Некоторое время я не мог вспомнить, что происходило накануне, но постепенно память вернулась ко мне. Макс Абердам восстал из мертвых и потащил меня в ресторан Раппопорта, потом к Приве, к Ирке Шмелкес и ее сыну, а затем к этой молодой девушке — как ее звали? Мне представилась она, стоящая передо мной, но я не мог вспомнить ее имя — ах, да, Мириам.
Было уже поздно, когда я поднялся. За окном сияло солнце, и участок Гудзона, который можно было увидеть в окно, сверкал, как пылающее зеркало. Воздух пах деревьями, травой, цветами. Ванная в холле не была занята, и я принял душ и побрился, потом надел свежую рубашку. Теперь можно было пойти в кафетерий, чтобы позавтракать. Телефон зазвонил как раз в тот момент, когда я спустился на первый этаж. Я поднял трубку, и на другом конце молодой голос спросил по-английски:
— Можно поговорить с мистером Грейдингером?
— Говорите, — сказал я.
После некоторой паузы голос сказал:
— Надеюсь, я не разбудила вас. Это Мириам, помните меня?
— Вы меня не разбудили. Да, Мириам. Хорошо, что вы позвонили.
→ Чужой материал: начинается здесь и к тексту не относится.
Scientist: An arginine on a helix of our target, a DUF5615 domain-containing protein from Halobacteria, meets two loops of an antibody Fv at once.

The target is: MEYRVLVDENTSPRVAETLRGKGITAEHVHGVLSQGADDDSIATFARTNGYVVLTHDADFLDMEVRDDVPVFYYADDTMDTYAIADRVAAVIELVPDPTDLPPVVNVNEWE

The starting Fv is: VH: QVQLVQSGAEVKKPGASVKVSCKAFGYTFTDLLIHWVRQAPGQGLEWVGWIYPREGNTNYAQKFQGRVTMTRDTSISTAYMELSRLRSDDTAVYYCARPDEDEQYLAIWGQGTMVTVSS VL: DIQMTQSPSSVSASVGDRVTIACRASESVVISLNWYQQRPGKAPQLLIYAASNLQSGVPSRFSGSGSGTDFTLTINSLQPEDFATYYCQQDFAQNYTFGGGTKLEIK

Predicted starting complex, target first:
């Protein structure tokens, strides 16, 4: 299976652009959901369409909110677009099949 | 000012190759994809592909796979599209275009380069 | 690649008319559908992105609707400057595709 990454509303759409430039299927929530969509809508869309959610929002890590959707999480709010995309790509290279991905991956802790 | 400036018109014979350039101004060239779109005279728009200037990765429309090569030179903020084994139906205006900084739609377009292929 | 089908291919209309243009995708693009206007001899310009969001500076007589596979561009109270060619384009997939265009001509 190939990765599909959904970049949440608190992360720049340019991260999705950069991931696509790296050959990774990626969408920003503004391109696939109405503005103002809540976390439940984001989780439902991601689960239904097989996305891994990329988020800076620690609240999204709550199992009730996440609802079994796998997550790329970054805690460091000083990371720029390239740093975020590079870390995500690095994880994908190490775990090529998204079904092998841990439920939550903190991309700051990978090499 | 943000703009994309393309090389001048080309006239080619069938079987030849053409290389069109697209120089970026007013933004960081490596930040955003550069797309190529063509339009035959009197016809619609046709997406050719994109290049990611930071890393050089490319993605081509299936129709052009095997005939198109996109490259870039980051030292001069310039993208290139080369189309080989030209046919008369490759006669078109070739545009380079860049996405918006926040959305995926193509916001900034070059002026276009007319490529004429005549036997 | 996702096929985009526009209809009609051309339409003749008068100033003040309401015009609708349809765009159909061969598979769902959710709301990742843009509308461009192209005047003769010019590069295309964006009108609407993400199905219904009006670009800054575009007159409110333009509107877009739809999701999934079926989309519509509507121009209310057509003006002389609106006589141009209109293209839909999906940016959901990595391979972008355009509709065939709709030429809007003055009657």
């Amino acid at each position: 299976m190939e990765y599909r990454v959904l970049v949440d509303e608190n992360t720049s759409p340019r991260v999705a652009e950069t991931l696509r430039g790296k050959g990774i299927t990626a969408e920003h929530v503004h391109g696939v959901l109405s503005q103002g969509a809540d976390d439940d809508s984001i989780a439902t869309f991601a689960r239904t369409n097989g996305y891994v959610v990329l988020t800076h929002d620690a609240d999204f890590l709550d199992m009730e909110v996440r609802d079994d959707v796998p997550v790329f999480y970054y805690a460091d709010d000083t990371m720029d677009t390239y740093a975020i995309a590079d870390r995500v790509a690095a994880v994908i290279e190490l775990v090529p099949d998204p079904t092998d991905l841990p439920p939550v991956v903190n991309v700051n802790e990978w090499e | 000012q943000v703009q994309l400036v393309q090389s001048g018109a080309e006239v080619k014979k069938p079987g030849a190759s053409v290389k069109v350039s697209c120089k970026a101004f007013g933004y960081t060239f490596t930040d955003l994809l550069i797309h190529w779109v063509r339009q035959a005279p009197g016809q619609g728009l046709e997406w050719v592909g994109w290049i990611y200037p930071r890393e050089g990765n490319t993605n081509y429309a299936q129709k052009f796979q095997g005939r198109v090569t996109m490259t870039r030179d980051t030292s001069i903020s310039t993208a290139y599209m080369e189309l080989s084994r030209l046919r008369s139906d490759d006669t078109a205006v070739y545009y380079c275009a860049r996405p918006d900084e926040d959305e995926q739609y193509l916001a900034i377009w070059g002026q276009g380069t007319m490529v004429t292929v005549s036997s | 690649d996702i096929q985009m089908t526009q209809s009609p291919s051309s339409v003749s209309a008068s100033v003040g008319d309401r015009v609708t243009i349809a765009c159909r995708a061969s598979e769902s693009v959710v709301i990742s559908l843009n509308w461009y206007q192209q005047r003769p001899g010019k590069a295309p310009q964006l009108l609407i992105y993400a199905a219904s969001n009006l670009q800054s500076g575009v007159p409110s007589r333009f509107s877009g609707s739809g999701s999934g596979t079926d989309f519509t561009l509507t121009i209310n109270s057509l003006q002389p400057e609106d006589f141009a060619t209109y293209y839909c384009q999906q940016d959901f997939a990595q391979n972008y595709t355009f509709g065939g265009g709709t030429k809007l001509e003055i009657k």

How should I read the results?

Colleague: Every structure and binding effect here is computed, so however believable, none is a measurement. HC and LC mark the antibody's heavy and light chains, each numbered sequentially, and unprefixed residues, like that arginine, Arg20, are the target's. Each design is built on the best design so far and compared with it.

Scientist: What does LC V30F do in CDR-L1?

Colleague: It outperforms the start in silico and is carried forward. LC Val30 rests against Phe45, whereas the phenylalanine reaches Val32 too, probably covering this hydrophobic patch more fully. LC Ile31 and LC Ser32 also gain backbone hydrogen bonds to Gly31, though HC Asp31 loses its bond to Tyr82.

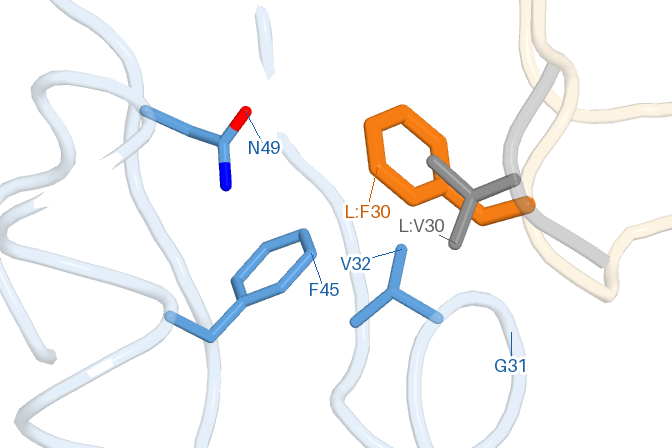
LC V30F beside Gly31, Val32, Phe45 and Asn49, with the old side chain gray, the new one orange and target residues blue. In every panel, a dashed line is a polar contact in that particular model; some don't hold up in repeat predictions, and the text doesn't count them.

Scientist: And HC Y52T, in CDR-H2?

Как правило, я говорю по телефону тихо, но на этот раз я почти кричал. Потом она сказала:
— Наверное, Макс объяснил Вам, что я бэбиситтер. Кстати, как бы вы сказали
бэбиситтпер
на идише? Мать ребенка, за которым я присматриваю, живет на Парк-авеню. Она американка, а не одна из наших беженок. Я рассказывала вам вчера вечером о диссертации, которую я пишу о вас. Мне пришло в голову, что, может быть, вы могли бы встретиться со мной, так как у меня очень много вопросов к вам. Я понимаю, что это с моей стороны самонадеянно, и, если у вас не окажется времени или терпения для меня сегодня, я не обижусь.